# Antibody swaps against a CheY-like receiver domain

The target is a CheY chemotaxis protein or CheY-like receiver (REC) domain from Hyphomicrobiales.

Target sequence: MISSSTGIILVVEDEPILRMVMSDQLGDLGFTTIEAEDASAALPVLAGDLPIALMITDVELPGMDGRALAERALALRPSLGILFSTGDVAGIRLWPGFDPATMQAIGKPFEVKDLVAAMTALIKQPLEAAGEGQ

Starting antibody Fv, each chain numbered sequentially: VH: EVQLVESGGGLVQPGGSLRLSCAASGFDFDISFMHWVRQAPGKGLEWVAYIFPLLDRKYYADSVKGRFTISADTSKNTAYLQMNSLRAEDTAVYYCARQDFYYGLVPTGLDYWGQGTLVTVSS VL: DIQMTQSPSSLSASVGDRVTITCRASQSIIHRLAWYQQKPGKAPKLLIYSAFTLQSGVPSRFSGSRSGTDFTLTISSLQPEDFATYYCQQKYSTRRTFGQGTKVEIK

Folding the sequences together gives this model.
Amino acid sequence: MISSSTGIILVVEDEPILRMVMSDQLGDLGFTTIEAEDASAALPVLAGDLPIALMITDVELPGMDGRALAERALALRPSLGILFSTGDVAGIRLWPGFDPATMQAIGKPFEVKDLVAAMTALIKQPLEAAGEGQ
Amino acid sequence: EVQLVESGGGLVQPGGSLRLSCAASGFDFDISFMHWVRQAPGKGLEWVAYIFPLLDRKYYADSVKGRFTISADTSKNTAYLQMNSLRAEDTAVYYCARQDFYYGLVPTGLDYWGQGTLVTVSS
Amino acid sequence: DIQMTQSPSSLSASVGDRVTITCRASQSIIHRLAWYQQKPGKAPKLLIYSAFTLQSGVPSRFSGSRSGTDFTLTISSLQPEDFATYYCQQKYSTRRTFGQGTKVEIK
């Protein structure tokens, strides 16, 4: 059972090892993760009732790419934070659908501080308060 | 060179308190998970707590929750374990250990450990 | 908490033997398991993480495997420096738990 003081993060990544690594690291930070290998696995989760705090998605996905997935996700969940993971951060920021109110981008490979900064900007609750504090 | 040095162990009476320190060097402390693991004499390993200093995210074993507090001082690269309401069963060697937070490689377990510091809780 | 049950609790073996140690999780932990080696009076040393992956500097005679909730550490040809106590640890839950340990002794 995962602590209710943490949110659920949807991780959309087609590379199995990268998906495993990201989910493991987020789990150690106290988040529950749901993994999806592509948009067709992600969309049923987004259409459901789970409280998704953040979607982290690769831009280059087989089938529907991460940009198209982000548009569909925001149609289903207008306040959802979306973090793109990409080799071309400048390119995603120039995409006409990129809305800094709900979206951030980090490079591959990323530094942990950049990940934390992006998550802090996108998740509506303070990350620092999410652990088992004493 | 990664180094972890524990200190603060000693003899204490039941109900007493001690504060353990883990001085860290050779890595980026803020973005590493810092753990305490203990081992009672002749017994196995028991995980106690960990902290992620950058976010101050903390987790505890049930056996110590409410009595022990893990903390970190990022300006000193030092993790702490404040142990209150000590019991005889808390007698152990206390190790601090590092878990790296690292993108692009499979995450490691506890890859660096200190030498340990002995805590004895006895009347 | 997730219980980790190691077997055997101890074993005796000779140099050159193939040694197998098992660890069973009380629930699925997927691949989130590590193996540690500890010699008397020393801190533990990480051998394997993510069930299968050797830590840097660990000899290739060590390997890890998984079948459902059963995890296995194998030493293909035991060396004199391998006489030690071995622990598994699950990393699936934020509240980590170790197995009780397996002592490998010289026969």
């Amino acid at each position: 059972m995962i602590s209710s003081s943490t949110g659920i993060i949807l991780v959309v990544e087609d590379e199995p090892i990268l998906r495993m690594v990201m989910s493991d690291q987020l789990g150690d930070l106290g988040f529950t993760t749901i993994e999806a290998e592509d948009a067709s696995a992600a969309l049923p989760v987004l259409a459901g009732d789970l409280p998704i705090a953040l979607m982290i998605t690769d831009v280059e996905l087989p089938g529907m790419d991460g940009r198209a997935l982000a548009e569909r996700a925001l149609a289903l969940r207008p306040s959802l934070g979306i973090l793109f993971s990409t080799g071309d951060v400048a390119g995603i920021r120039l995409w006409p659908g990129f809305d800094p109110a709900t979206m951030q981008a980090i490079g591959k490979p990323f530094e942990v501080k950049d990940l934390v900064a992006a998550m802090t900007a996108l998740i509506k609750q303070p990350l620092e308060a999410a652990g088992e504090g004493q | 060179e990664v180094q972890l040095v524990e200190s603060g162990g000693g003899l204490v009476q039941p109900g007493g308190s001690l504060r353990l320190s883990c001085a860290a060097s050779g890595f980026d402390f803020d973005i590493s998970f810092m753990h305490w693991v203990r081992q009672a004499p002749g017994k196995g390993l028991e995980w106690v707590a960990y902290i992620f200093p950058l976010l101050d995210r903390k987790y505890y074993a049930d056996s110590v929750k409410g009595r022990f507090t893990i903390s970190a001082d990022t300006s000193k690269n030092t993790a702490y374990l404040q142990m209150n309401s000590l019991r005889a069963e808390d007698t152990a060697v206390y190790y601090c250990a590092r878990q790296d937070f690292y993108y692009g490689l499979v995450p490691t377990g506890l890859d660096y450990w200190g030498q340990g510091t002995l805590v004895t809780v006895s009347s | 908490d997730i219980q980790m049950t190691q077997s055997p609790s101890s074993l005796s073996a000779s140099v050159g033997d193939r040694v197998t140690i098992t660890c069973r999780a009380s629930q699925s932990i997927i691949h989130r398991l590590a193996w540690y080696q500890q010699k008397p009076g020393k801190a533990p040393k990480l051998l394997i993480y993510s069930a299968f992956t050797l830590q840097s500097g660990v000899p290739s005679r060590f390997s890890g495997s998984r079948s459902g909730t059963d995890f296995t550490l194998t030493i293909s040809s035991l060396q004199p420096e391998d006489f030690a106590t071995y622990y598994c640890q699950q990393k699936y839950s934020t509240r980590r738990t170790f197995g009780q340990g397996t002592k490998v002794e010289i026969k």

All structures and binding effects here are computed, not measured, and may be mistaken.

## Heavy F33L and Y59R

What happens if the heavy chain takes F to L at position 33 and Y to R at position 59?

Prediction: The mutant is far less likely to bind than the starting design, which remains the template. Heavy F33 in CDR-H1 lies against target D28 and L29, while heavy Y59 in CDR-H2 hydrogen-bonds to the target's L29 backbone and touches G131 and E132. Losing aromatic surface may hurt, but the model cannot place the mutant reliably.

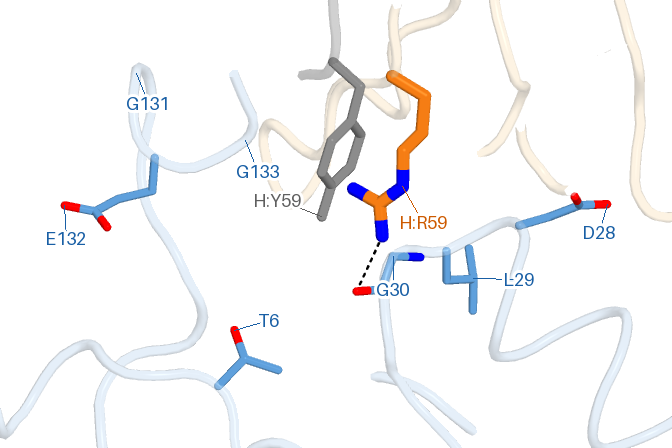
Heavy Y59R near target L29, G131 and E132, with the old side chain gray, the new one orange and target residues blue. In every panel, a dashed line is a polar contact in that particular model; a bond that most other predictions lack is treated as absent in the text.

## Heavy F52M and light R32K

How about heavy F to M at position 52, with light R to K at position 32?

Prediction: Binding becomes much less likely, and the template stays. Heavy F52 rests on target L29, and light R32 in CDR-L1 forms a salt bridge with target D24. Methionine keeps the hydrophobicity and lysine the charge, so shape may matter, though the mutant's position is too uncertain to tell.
——————
— Your assignment —
Return all lines of the material that have "light" in them.

— The completed task —
## Heavy F52M and light R32K
How about heavy F to M at position 52, with light R to K at position 32?
Prediction: Binding becomes much less likely, and the template stays. Heavy F52 rests on target L29, and light R32 in CDR-L1 forms a salt bridge with target D24. Methionine keeps the hydrophobicity and lysine the charge, so shape may matter, though the mutant's position is too uncertain to tell.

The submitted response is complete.